• Input records
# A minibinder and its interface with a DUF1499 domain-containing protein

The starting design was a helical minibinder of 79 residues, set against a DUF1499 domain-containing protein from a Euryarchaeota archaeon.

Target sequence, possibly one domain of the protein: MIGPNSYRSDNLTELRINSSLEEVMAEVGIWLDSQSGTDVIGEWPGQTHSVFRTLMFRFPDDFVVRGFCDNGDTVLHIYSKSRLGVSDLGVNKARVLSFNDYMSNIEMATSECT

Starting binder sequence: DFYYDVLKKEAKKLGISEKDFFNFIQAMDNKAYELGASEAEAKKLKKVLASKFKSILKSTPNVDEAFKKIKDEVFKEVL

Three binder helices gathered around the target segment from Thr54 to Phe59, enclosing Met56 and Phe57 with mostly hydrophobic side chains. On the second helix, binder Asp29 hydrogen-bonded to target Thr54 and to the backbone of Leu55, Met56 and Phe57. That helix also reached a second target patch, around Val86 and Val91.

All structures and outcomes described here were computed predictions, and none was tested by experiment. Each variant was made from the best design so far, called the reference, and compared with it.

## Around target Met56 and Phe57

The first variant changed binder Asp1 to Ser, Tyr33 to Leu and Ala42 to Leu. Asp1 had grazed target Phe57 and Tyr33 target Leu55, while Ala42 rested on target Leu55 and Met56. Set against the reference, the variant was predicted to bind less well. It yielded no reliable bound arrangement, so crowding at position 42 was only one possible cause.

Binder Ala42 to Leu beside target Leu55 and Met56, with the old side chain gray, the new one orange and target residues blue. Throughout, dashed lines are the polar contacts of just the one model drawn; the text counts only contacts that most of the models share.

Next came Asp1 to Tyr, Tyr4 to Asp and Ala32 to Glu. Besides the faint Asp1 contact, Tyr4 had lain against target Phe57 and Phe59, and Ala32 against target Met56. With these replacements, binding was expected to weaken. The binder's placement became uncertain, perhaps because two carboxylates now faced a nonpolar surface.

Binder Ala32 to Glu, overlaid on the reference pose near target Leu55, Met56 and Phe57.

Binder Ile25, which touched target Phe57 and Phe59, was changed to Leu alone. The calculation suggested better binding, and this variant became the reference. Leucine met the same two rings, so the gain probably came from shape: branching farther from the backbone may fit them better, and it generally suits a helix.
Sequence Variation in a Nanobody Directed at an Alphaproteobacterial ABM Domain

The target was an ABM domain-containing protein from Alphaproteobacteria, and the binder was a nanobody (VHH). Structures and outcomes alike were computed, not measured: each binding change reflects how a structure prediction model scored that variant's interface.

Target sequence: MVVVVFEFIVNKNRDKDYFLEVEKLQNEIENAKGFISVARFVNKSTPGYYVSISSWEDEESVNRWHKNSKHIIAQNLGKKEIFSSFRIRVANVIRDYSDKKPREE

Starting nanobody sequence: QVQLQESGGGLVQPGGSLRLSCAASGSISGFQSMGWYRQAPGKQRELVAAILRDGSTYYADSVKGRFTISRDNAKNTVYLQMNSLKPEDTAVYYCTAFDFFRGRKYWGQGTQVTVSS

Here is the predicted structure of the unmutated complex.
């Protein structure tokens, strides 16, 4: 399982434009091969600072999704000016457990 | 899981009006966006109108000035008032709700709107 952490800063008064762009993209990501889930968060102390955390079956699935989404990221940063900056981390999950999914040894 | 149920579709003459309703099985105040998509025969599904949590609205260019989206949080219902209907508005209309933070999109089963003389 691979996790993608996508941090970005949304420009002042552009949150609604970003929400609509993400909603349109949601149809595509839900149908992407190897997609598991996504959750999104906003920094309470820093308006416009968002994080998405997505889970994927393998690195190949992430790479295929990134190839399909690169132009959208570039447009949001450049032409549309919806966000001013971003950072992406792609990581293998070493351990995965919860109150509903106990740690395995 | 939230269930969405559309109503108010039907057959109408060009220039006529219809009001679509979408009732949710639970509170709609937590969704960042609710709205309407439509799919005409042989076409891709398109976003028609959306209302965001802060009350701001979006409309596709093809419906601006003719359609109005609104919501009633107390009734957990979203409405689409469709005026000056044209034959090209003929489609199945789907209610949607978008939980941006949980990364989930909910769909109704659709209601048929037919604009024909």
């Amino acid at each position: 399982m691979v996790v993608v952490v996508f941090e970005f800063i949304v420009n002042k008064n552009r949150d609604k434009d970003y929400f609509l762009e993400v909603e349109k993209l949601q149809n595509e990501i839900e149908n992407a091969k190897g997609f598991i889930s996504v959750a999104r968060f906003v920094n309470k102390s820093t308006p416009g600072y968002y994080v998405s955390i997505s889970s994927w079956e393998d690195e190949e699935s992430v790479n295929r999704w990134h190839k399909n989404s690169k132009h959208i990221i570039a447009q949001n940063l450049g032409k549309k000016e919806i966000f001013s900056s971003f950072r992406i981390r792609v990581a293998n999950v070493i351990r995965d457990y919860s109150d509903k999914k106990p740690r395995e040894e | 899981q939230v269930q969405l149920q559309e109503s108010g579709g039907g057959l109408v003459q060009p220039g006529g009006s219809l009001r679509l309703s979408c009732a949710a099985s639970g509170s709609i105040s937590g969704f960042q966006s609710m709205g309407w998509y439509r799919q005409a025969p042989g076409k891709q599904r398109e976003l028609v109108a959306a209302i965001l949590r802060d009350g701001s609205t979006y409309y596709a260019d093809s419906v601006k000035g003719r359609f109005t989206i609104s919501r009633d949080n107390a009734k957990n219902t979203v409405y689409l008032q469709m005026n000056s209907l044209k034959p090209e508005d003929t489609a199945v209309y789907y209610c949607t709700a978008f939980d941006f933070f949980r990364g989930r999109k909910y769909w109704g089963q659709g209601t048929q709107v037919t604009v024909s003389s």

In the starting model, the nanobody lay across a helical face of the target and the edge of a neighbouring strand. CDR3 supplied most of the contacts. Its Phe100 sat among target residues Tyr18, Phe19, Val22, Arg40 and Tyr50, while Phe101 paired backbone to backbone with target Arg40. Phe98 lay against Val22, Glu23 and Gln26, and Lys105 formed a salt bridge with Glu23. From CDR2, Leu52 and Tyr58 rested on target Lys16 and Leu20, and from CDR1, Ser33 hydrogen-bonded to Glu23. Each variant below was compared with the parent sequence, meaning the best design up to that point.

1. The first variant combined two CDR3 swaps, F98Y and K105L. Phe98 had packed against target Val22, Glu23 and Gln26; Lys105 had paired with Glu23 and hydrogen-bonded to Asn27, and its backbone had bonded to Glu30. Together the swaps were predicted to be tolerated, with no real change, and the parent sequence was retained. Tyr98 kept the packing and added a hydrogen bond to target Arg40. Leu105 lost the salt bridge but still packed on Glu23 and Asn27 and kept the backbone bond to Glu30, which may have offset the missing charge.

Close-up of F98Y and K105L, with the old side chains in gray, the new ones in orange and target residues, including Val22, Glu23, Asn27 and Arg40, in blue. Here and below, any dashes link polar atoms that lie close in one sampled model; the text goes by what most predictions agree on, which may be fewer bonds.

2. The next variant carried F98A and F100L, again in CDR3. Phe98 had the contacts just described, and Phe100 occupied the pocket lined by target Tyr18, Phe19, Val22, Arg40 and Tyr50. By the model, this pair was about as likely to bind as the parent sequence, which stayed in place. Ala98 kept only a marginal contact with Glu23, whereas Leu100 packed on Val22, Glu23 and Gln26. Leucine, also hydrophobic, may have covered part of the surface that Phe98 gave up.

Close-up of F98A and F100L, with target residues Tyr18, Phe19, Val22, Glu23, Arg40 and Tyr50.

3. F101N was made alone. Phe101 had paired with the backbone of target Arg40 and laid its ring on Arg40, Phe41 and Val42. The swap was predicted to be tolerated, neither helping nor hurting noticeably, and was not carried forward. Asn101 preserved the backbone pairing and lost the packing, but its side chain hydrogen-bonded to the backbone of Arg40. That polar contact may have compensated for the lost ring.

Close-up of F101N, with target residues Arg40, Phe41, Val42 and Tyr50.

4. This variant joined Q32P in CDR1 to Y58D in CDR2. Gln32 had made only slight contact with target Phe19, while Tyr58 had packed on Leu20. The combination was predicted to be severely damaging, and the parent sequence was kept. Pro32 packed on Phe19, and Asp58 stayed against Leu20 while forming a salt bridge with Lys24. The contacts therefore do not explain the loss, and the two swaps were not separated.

• Aim of the task
Your answer should be the exact lines above from the one with "Binder Ala42 to" through the one with "Binder Ala32 to", both included, and nothing besides.

• Task response
Binder Ala42 to Leu beside target Leu55 and Met56, with the old side chain gray, the new one orange and target residues blue. Throughout, dashed lines are the polar contacts of just the one model drawn; the text counts only contacts that most of the models share.

Next came Asp1 to Tyr, Tyr4 to Asp and Ala32 to Glu. Besides the faint Asp1 contact, Tyr4 had lain against target Phe57 and Phe59, and Ala32 against target Met56. With these replacements, binding was expected to weaken. The binder's placement became uncertain, perhaps because two carboxylates now faced a nonpolar surface.

Binder Ala32 to Glu, overlaid on the reference pose near target Leu55, Met56 and Phe57.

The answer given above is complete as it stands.